Information supplied:
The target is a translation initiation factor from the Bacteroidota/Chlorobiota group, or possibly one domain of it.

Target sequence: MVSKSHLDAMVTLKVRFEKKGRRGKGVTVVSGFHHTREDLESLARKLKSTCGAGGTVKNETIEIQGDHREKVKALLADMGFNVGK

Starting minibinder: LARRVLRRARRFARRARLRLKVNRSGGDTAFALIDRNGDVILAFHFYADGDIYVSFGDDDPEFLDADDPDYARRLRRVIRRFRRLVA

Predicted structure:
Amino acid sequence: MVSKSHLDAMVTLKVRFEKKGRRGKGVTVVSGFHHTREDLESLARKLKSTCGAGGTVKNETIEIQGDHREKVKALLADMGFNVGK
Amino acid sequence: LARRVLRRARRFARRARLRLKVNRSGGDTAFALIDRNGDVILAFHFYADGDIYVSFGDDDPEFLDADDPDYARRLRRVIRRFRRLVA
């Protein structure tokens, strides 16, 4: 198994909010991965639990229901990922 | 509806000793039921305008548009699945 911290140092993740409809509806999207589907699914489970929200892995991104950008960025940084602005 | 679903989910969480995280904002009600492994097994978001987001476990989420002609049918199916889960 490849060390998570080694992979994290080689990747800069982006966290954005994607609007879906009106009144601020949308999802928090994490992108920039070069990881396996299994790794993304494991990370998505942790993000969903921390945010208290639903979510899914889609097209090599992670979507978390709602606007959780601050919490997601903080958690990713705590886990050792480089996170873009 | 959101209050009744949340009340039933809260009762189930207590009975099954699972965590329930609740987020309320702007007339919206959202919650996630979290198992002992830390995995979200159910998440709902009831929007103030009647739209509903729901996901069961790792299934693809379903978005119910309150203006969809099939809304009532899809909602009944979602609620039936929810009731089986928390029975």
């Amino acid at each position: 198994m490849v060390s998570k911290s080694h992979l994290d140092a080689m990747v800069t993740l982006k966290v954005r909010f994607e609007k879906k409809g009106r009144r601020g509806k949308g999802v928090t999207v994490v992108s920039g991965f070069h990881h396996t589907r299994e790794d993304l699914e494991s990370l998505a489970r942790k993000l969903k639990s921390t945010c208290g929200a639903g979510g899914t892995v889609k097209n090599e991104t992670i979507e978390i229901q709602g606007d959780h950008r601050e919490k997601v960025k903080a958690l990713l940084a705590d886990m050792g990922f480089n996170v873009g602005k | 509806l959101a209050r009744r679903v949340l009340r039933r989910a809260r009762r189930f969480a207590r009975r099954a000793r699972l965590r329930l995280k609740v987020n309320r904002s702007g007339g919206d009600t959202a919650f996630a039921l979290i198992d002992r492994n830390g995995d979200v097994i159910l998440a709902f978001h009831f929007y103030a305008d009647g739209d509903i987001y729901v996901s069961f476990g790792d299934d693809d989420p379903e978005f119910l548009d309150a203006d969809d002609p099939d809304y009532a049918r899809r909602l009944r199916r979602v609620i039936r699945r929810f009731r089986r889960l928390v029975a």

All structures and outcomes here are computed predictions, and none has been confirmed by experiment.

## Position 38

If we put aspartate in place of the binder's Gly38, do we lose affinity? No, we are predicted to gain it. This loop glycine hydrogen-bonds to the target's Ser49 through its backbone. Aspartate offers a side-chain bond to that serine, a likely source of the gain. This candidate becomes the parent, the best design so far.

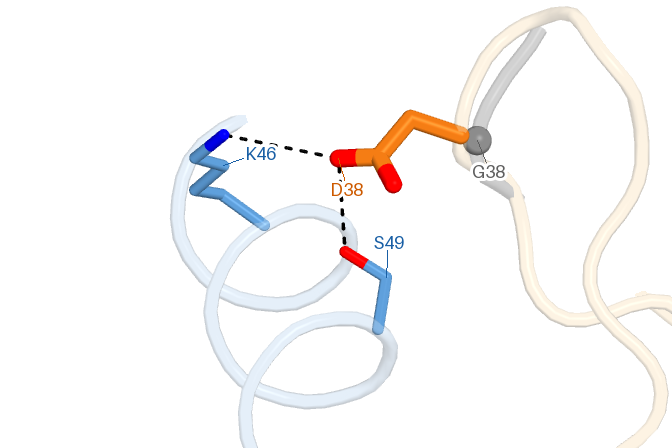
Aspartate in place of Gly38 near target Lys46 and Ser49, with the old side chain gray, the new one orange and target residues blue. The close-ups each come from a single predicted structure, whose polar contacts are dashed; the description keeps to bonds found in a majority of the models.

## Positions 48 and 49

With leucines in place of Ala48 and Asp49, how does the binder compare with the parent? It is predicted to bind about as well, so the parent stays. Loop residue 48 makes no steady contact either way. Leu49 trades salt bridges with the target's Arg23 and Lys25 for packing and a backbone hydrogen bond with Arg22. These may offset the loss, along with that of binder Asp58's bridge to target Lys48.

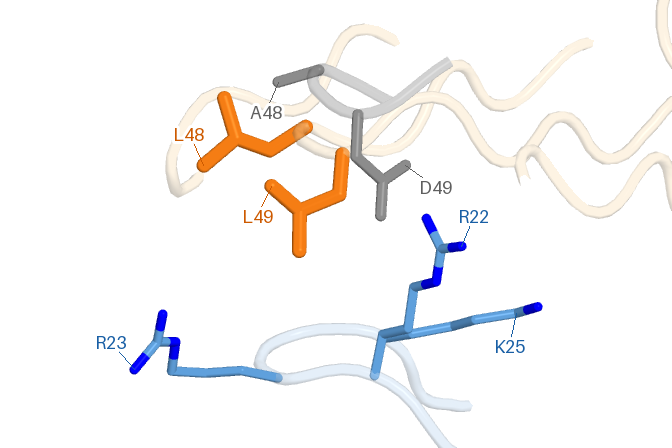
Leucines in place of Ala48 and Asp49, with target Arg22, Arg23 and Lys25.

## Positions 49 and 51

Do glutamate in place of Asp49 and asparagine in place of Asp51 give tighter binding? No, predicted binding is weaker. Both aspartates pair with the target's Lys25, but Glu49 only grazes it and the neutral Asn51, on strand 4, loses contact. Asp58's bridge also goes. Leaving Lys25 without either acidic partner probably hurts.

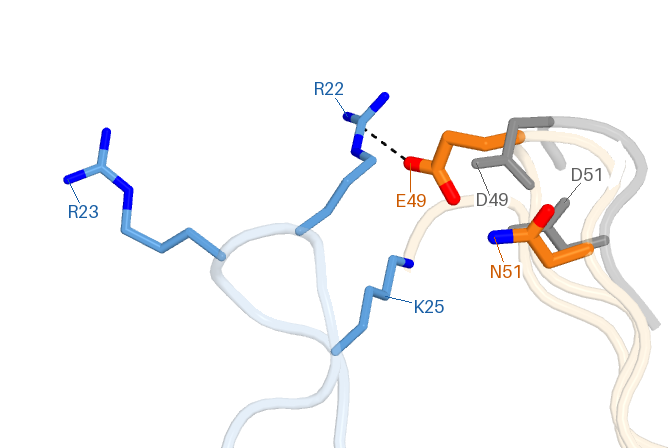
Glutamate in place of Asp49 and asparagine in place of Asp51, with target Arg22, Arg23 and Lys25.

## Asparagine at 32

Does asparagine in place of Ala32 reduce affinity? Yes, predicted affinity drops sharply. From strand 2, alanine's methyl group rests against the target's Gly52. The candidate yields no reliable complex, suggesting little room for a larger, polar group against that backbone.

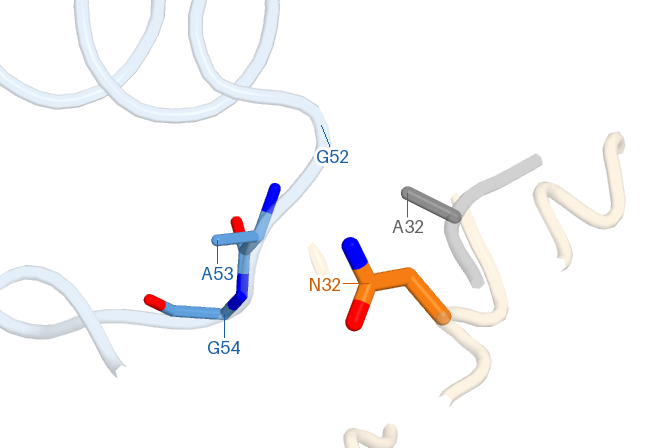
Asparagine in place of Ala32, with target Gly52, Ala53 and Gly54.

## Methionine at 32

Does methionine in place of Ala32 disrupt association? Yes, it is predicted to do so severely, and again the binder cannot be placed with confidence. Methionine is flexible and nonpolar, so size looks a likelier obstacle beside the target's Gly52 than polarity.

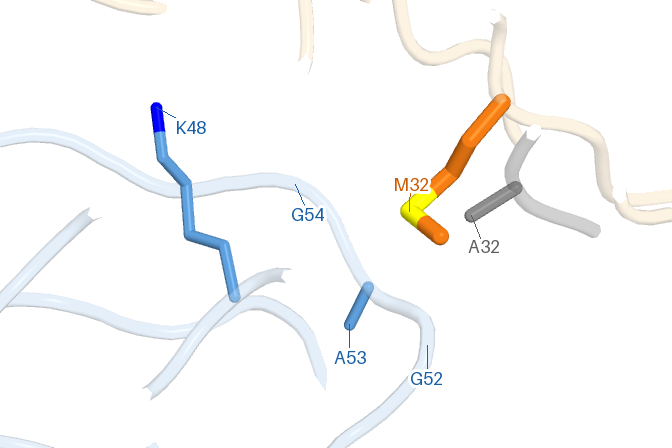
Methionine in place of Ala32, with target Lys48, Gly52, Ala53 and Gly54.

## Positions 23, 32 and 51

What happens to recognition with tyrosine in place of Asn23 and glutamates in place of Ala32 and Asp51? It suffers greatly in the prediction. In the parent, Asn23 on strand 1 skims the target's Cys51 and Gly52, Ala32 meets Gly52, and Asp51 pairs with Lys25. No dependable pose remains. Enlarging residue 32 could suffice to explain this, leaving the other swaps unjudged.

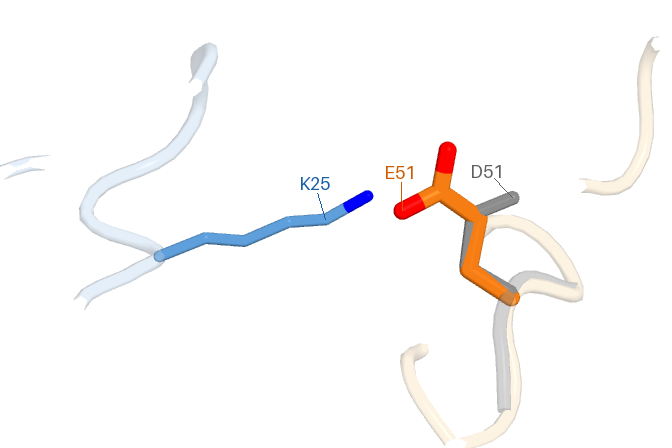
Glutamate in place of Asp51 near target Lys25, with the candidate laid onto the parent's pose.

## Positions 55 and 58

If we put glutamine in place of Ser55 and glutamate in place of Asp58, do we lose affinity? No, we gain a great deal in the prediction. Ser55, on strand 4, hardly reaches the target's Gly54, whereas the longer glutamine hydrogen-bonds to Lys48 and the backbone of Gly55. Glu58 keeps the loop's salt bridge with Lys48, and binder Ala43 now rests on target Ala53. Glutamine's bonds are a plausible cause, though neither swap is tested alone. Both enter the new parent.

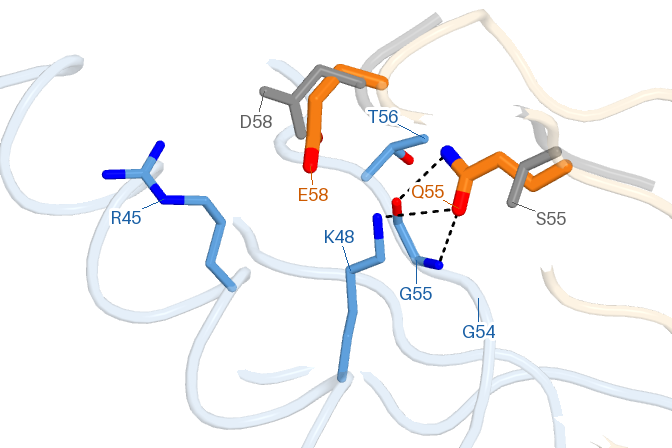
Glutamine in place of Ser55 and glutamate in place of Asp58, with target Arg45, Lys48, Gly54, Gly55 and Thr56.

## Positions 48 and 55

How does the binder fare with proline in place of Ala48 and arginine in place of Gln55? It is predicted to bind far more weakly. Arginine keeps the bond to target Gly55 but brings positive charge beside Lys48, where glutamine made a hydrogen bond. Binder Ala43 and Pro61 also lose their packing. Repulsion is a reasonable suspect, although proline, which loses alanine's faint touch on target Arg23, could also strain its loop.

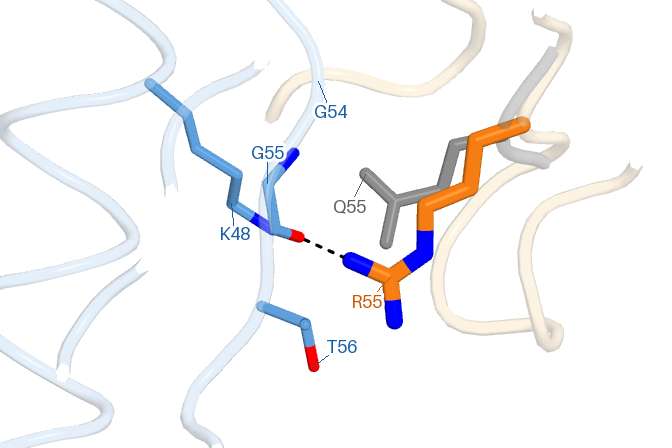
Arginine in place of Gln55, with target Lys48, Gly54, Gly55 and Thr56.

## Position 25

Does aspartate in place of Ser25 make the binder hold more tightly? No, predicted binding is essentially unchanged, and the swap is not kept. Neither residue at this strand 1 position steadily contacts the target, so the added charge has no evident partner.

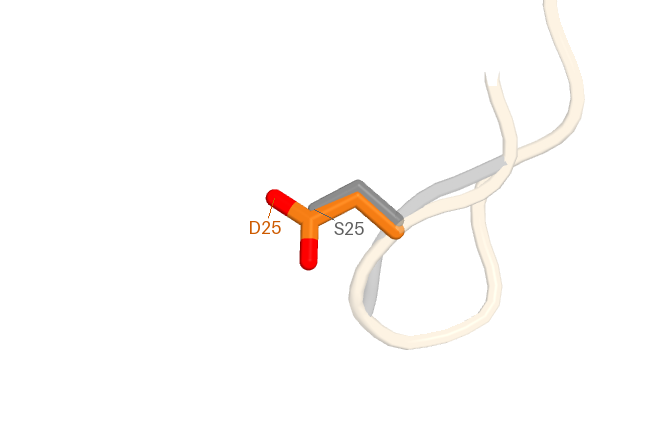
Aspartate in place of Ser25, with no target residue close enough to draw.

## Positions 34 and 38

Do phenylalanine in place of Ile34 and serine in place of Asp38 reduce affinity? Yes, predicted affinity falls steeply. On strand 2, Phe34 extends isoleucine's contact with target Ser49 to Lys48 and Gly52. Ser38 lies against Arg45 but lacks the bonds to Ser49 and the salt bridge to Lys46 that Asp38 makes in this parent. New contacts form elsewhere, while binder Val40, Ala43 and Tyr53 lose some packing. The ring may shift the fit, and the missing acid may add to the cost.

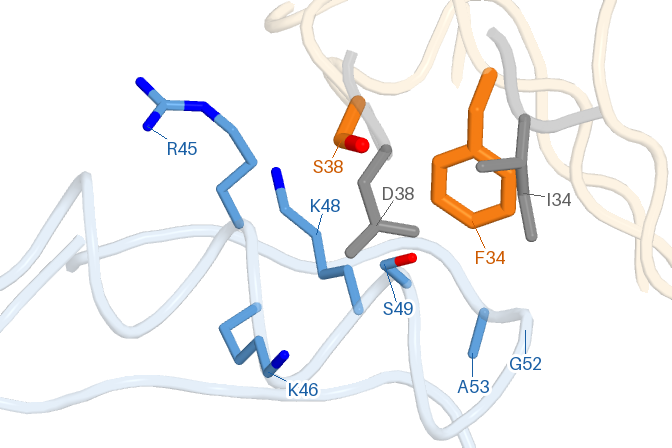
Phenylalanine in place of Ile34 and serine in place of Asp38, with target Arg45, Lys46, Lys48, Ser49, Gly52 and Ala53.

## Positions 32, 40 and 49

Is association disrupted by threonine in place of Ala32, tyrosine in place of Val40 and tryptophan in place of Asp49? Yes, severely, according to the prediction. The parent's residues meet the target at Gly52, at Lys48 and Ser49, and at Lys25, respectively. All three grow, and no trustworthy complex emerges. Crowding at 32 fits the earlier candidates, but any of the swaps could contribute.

What to do: Report every line from the material above that mentions the word "Positions".

Output:
## Positions 48 and 49
## Positions 49 and 51
## Positions 23, 32 and 51
## Positions 55 and 58
## Positions 48 and 55
## Positions 34 and 38
## Positions 32, 40 and 49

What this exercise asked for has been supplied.